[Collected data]
+-------+

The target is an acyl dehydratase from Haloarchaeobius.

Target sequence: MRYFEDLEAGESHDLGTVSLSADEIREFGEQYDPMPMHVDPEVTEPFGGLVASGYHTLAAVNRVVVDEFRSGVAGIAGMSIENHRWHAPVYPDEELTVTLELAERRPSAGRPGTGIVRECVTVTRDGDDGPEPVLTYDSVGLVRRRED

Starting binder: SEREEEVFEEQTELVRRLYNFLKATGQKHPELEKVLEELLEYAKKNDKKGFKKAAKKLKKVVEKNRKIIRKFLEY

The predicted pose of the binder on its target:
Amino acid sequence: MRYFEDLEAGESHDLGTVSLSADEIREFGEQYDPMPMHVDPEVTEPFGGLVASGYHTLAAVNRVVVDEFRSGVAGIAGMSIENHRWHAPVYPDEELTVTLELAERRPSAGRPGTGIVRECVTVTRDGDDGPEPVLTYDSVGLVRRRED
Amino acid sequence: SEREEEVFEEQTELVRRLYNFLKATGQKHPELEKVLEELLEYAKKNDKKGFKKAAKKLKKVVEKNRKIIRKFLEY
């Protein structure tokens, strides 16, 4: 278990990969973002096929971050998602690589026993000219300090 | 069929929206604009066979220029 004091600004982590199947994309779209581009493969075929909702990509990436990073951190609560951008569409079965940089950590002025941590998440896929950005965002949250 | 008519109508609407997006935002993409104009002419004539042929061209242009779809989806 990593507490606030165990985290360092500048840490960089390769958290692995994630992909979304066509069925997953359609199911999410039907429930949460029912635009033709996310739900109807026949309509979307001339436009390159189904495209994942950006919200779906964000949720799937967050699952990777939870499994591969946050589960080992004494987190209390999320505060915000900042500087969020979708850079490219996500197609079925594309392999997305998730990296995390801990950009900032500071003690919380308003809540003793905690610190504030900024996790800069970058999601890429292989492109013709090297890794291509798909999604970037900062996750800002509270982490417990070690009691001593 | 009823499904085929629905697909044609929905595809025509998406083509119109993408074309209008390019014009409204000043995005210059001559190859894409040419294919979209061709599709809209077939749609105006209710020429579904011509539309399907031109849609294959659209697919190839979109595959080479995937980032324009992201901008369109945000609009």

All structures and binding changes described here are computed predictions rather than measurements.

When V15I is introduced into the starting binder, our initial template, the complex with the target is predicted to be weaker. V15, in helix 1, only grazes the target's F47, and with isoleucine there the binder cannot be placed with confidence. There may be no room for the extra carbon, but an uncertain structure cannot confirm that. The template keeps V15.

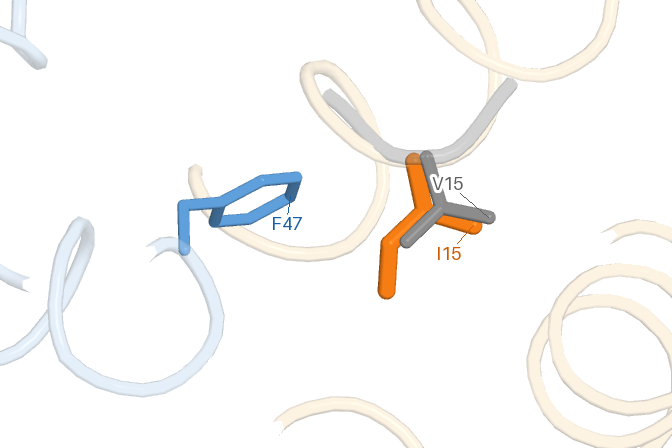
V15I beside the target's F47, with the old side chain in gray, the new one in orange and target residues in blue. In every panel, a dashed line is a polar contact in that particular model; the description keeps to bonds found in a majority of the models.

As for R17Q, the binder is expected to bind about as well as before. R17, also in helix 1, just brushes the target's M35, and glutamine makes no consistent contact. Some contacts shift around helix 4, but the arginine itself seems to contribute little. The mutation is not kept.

+-------+

§ **What you are asked to do**: Tell how many lines of the data above hold the string "sequence". Give only the number.

§ **Exercise output**: 3